In the United States our brothers and sisters have been deeply involved in the plight of the disenfranchised. We are the social workers in Harlem, the legal aid lawyers in South Central L.A., the doctors in the ghettoes or our great cities, the union leaders in occupations where hardly a Jew can be found. We have a long tradition of charity to the poor and the homeless and the addicted.
We feel the pain of others who suffer because our tradition teaches us to feel that pain. The most common idea in the Torah and in the entire Bible is 'the going forth from Egypt.' Over and over again we are taught to remember the disenfranchised because we once were slaves in Egypt. We are commanded to bring the poor and the homeless to freedom because God brought us from slavery to freedom.
Our rabbis have taught us that unless we have suffered, we cannot understand the suffering of others. So on Pesah we retell the story of the Exodus at the Seder, and on the 9th of Av, for one day we imitate the mourning of our people.
On the 9th of Av we pretend that our houses have been burned, our Temple has been destroyed. We walk about traumatized and hungry as a result of the tragedy that has befallen us.

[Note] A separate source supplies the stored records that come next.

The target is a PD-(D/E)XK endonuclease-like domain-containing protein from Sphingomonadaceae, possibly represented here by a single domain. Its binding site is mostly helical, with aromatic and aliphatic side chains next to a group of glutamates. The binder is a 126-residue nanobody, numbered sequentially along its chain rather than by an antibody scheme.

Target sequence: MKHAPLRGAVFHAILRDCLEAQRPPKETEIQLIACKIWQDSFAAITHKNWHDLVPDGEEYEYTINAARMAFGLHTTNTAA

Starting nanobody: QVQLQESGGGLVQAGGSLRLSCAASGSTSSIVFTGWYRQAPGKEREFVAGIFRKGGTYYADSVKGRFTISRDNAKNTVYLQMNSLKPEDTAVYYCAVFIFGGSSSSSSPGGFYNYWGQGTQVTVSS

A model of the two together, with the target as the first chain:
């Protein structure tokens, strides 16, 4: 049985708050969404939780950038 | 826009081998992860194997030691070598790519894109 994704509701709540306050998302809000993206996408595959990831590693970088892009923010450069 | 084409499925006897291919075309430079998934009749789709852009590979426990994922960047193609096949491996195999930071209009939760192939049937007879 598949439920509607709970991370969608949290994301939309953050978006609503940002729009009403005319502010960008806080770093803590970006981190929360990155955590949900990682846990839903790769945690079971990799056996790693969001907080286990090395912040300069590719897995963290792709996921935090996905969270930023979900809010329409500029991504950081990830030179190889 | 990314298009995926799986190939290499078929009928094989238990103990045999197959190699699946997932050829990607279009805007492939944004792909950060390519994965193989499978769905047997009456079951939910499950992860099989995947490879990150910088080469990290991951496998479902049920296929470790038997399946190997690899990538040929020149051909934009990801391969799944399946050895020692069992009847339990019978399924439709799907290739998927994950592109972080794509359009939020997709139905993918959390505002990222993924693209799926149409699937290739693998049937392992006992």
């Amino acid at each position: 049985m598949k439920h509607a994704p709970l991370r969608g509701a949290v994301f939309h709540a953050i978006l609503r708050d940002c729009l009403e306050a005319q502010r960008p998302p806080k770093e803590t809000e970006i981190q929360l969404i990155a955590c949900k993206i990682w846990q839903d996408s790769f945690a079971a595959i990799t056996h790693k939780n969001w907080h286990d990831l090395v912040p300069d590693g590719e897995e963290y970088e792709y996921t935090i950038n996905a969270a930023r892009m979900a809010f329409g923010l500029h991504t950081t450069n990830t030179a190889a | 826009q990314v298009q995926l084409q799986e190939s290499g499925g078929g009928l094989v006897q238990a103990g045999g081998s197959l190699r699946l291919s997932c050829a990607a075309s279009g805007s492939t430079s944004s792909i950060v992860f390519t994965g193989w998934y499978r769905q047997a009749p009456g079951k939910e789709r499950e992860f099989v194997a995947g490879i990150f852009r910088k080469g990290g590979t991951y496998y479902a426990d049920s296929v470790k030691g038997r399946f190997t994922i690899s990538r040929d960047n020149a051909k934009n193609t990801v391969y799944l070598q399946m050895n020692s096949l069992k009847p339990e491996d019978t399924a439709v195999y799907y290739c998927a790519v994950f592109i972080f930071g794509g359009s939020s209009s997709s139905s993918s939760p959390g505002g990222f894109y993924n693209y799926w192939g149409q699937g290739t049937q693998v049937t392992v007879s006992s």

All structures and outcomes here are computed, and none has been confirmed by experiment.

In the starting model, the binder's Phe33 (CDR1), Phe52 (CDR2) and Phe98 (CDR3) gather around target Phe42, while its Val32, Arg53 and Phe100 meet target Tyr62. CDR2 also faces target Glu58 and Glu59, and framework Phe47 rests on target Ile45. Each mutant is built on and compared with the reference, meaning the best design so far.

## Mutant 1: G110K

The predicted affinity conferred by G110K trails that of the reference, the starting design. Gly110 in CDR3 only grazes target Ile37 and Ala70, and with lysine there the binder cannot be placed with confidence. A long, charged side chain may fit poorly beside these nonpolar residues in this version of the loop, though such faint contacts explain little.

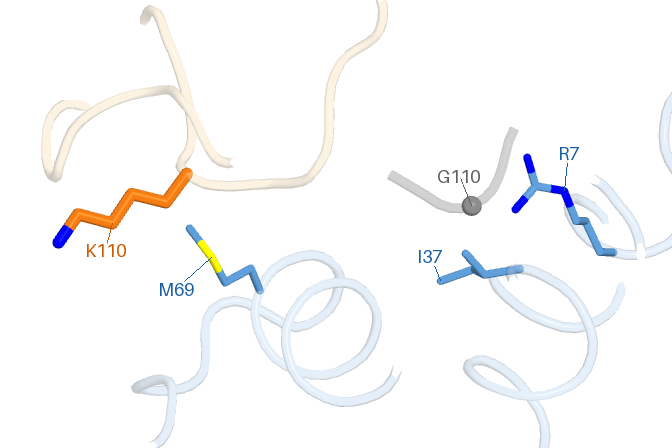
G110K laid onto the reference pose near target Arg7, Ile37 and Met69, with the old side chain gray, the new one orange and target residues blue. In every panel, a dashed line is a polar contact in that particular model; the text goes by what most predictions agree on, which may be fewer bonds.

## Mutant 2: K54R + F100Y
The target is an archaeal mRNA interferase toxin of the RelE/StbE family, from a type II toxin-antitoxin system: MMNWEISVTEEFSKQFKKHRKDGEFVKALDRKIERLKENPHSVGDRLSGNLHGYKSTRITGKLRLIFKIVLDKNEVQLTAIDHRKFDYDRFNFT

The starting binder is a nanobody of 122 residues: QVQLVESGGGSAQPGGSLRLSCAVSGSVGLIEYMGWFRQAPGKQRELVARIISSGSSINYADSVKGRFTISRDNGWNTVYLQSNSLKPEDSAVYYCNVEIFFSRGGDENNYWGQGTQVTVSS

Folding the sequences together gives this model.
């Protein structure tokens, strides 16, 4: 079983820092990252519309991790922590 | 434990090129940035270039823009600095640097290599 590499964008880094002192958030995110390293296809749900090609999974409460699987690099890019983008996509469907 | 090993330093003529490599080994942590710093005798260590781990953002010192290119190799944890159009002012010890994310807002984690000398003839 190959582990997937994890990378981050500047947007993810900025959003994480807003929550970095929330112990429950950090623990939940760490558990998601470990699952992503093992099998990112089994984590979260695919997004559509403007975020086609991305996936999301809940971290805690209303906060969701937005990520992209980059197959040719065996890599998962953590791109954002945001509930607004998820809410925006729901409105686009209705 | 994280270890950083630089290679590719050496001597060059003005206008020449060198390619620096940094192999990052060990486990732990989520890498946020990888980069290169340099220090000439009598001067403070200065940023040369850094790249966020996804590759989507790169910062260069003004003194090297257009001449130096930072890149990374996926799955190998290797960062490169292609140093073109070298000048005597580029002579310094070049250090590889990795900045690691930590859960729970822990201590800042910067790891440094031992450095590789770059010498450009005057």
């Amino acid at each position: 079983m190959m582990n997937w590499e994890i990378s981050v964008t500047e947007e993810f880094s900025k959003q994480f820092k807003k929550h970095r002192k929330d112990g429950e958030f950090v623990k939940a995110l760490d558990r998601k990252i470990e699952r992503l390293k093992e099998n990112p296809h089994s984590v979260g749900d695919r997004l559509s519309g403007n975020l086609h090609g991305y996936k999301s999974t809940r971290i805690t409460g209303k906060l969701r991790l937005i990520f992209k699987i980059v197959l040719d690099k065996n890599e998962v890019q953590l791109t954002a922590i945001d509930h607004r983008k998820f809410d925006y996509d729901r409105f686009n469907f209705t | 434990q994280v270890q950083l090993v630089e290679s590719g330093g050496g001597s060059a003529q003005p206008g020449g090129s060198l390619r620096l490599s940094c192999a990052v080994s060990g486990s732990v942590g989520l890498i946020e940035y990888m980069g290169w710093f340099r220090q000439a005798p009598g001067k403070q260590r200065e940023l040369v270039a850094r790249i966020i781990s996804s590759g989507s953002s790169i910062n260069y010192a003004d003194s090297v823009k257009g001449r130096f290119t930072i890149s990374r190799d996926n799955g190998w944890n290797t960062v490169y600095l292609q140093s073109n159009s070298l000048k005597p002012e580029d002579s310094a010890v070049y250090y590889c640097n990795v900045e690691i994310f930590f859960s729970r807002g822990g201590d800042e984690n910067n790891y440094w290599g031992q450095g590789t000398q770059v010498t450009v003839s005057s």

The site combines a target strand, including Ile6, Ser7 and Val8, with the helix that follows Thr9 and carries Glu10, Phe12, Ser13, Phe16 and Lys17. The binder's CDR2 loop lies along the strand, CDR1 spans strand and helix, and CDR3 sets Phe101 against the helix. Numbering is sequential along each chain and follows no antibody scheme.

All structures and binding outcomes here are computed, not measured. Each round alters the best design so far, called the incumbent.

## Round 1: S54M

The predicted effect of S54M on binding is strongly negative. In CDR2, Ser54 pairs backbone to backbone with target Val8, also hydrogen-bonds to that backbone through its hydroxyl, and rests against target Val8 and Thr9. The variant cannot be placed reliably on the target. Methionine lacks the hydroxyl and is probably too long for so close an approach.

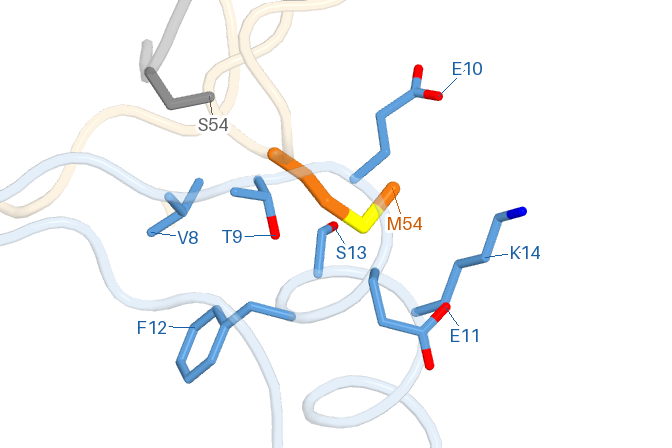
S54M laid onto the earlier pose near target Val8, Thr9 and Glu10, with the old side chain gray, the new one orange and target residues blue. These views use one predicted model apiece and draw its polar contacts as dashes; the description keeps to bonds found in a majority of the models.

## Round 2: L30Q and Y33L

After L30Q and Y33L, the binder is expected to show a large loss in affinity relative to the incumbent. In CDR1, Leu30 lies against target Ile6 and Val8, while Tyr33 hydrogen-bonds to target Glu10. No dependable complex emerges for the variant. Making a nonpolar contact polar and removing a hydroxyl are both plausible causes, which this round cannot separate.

We feel the pain that our forefathers felt at the ruin of the First and Second Temples, and from our exile from Spain and Portugal and France and Germany. During the chant of the Book of Lamentations real tears come to our eyes. For a moment we forget the present and live in our bloodied past of death and destruction and horror.
And when the day is over, the imprint of suffering remains with us. We look about at new tragedy and inequity and hurt in this world and we cannot remain quiet. We commit ourselves to the premise that every Jew and every person is born with the right to a life without pain. We commit ourselves to make that world real.
The lesson of Egypt and Pesah and especially the 9th of Av change us. The history of our people, which we have internalized through study and ritual, has created within us the desire to change the world, to bring about a redemption, a new world, where no person suffers ever again.